Exercise: Return the records below in full. Keep every word exact and skip the images.

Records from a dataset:
------
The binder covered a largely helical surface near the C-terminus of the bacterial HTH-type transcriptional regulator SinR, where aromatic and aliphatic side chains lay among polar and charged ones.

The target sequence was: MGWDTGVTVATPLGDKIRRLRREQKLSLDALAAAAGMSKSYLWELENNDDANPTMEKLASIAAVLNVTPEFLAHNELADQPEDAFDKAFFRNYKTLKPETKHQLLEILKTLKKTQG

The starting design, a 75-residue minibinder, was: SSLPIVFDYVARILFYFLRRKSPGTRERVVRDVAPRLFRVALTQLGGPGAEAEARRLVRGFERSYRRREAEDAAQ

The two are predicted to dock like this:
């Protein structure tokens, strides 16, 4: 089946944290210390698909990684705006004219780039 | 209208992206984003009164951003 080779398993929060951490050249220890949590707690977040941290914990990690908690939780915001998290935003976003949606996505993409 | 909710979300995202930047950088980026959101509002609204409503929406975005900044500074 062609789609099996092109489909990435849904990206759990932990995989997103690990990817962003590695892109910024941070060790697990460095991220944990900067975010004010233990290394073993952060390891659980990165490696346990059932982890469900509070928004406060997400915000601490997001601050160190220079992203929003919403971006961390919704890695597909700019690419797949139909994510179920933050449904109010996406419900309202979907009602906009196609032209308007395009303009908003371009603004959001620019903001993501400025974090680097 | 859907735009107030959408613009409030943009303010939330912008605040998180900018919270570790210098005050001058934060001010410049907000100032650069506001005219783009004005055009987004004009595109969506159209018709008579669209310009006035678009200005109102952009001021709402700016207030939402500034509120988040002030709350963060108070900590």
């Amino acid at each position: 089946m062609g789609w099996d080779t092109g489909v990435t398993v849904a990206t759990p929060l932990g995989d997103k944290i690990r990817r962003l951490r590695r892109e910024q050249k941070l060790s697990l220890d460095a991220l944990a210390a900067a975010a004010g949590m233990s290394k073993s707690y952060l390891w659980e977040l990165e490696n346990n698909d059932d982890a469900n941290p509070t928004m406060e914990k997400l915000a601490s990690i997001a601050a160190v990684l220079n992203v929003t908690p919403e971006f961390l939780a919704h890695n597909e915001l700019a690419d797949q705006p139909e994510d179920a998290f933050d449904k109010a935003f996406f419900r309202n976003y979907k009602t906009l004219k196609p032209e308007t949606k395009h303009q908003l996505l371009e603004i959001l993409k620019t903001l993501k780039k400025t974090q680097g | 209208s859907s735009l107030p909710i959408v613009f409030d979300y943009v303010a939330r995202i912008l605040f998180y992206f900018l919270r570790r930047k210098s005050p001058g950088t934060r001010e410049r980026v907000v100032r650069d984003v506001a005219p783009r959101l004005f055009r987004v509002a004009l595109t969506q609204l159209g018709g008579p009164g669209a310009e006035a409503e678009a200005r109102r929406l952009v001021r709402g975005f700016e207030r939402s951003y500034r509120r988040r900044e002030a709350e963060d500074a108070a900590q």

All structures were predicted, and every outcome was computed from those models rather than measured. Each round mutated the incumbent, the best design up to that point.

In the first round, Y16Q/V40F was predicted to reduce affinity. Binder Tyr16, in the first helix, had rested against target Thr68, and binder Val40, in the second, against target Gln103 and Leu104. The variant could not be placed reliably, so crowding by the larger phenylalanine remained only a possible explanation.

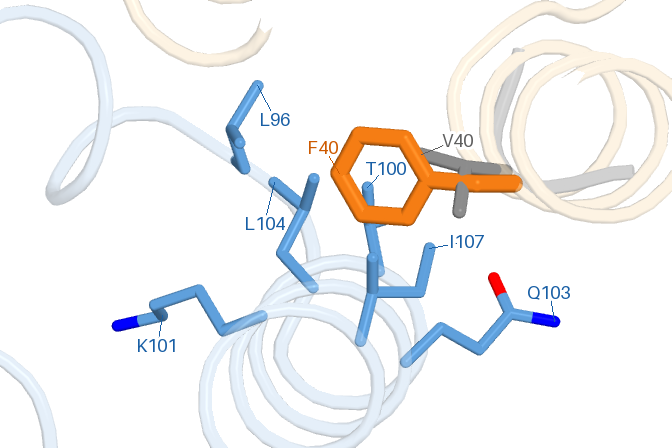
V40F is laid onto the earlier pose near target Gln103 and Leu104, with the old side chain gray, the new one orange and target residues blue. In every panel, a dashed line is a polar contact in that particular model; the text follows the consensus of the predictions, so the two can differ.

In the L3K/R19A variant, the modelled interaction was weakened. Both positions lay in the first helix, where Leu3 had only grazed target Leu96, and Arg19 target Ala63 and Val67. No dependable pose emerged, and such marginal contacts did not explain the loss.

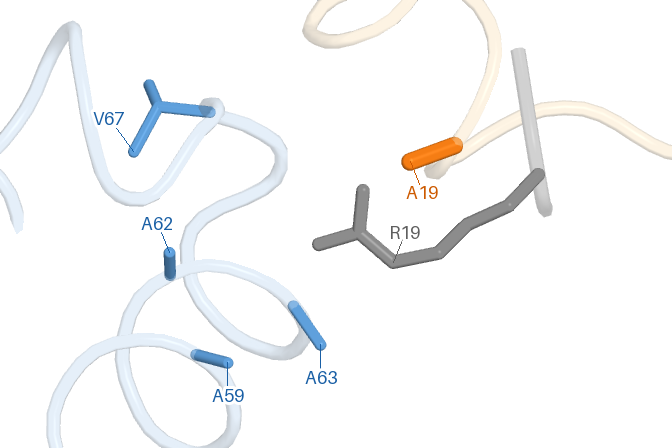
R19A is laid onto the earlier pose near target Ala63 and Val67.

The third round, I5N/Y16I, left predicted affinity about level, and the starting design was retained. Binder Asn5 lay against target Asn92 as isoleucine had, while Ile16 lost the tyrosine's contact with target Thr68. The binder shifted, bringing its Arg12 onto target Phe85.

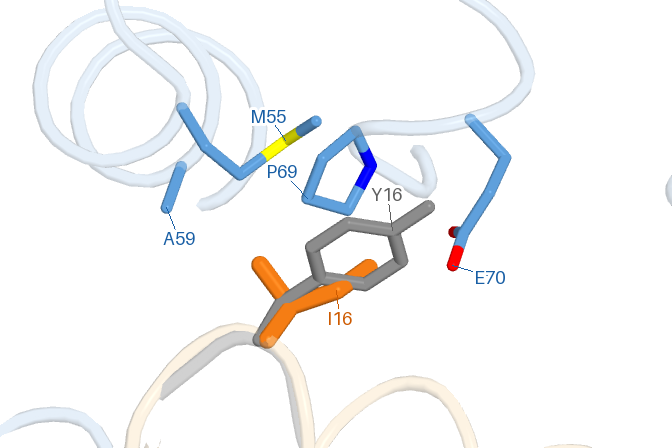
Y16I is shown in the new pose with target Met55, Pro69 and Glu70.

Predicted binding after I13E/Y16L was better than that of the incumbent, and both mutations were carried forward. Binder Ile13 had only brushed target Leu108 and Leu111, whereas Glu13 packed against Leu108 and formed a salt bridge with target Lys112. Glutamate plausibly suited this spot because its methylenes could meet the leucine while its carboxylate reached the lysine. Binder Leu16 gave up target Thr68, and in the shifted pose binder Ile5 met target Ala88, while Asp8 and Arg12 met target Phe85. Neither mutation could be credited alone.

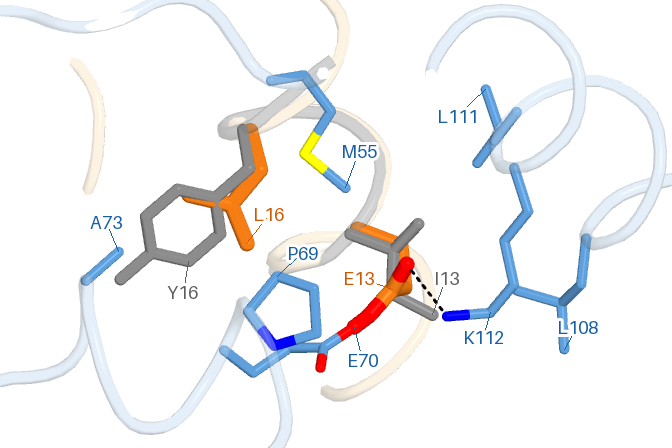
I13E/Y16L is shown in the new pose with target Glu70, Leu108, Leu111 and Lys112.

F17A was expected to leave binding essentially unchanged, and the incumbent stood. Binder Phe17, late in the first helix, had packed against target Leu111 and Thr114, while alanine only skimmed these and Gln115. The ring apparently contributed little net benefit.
------
Task solution:
The binder covered a largely helical surface near the C-terminus of the bacterial HTH-type transcriptional regulator SinR, where aromatic and aliphatic side chains lay among polar and charged ones.

The target sequence was: MGWDTGVTVATPLGDKIRRLRREQKLSLDALAAAAGMSKSYLWELENNDDANPTMEKLASIAAVLNVTPEFLAHNELADQPEDAFDKAFFRNYKTLKPETKHQLLEILKTLKKTQG

The starting design, a 75-residue minibinder, was: SSLPIVFDYVARILFYFLRRKSPGTRERVVRDVAPRLFRVALTQLGGPGAEAEARRLVRGFERSYRRREAEDAAQ

The two are predicted to dock like this:
């Protein structure tokens, strides 16, 4: 089946944290210390698909990684705006004219780039 | 209208992206984003009164951003 080779398993929060951490050249220890949590707690977040941290914990990690908690939780915001998290935003976003949606996505993409 | 909710979300995202930047950088980026959101509002609204409503929406975005900044500074 062609789609099996092109489909990435849904990206759990932990995989997103690990990817962003590695892109910024941070060790697990460095991220944990900067975010004010233990290394073993952060390891659980990165490696346990059932982890469900509070928004406060997400915000601490997001601050160190220079992203929003919403971006961390919704890695597909700019690419797949139909994510179920933050449904109010996406419900309202979907009602906009196609032209308007395009303009908003371009603004959001620019903001993501400025974090680097 | 859907735009107030959408613009409030943009303010939330912008605040998180900018919270570790210098005050001058934060001010410049907000100032650069506001005219783009004005055009987004004009595109969506159209018709008579669209310009006035678009200005109102952009001021709402700016207030939402500034509120988040002030709350963060108070900590």
């Amino acid at each position: 089946m062609g789609w099996d080779t092109g489909v990435t398993v849904a990206t759990p929060l932990g995989d997103k944290i690990r990817r962003l951490r590695r892109e910024q050249k941070l060790s697990l220890d460095a991220l944990a210390a900067a975010a004010g949590m233990s290394k073993s707690y952060l390891w659980e977040l990165e490696n346990n698909d059932d982890a469900n941290p509070t928004m406060e914990k997400l915000a601490s990690i997001a601050a160190v990684l220079n992203v929003t908690p919403e971006f961390l939780a919704h890695n597909e915001l700019a690419d797949q705006p139909e994510d179920a998290f933050d449904k109010a935003f996406f419900r309202n976003y979907k009602t906009l004219k196609p032209e308007t949606k395009h303009q908003l996505l371009e603004i959001l993409k620019t903001l993501k780039k400025t974090q680097g | 209208s859907s735009l107030p909710i959408v613009f409030d979300y943009v303010a939330r995202i912008l605040f998180y992206f900018l919270r570790r930047k210098s005050p001058g950088t934060r001010e410049r980026v907000v100032r650069d984003v506001a005219p783009r959101l004005f055009r987004v509002a004009l595109t969506q609204l159209g018709g008579p009164g669209a310009e006035a409503e678009a200005r109102r929406l952009v001021r709402g975005f700016e207030r939402s951003y500034r509120r988040r900044e002030a709350e963060d500074a108070a900590q």

All structures were predicted, and every outcome was computed from those models rather than measured. Each round mutated the incumbent, the best design up to that point.

In the first round, Y16Q/V40F was predicted to reduce affinity. Binder Tyr16, in the first helix, had rested against target Thr68, and binder Val40, in the second, against target Gln103 and Leu104. The variant could not be placed reliably, so crowding by the larger phenylalanine remained only a possible explanation.

V40F is laid onto the earlier pose near target Gln103 and Leu104, with the old side chain gray, the new one orange and target residues blue. In every panel, a dashed line is a polar contact in that particular model; the text follows the consensus of the predictions, so the two can differ.

In the L3K/R19A variant, the modelled interaction was weakened. Both positions lay in the first helix, where Leu3 had only grazed target Leu96, and Arg19 target Ala63 and Val67. No dependable pose emerged, and such marginal contacts did not explain the loss.

R19A is laid onto the earlier pose near target Ala63 and Val67.

The third round, I5N/Y16I, left predicted affinity about level, and the starting design was retained. Binder Asn5 lay against target Asn92 as isoleucine had, while Ile16 lost the tyrosine's contact with target Thr68. The binder shifted, bringing its Arg12 onto target Phe85.

Y16I is shown in the new pose with target Met55, Pro69 and Glu70.

Predicted binding after I13E/Y16L was better than that of the incumbent, and both mutations were carried forward. Binder Ile13 had only brushed target Leu108 and Leu111, whereas Glu13 packed against Leu108 and formed a salt bridge with target Lys112. Glutamate plausibly suited this spot because its methylenes could meet the leucine while its carboxylate reached the lysine. Binder Leu16 gave up target Thr68, and in the shifted pose binder Ile5 met target Ala88, while Asp8 and Arg12 met target Phe85. Neither mutation could be credited alone.

I13E/Y16L is shown in the new pose with target Glu70, Leu108, Leu111 and Lys112.

F17A was expected to leave binding essentially unchanged, and the incumbent stood. Binder Phe17, late in the first helix, had packed against target Leu111 and Thr114, while alanine only skimmed these and Gln115. The ring apparently contributed little net benefit.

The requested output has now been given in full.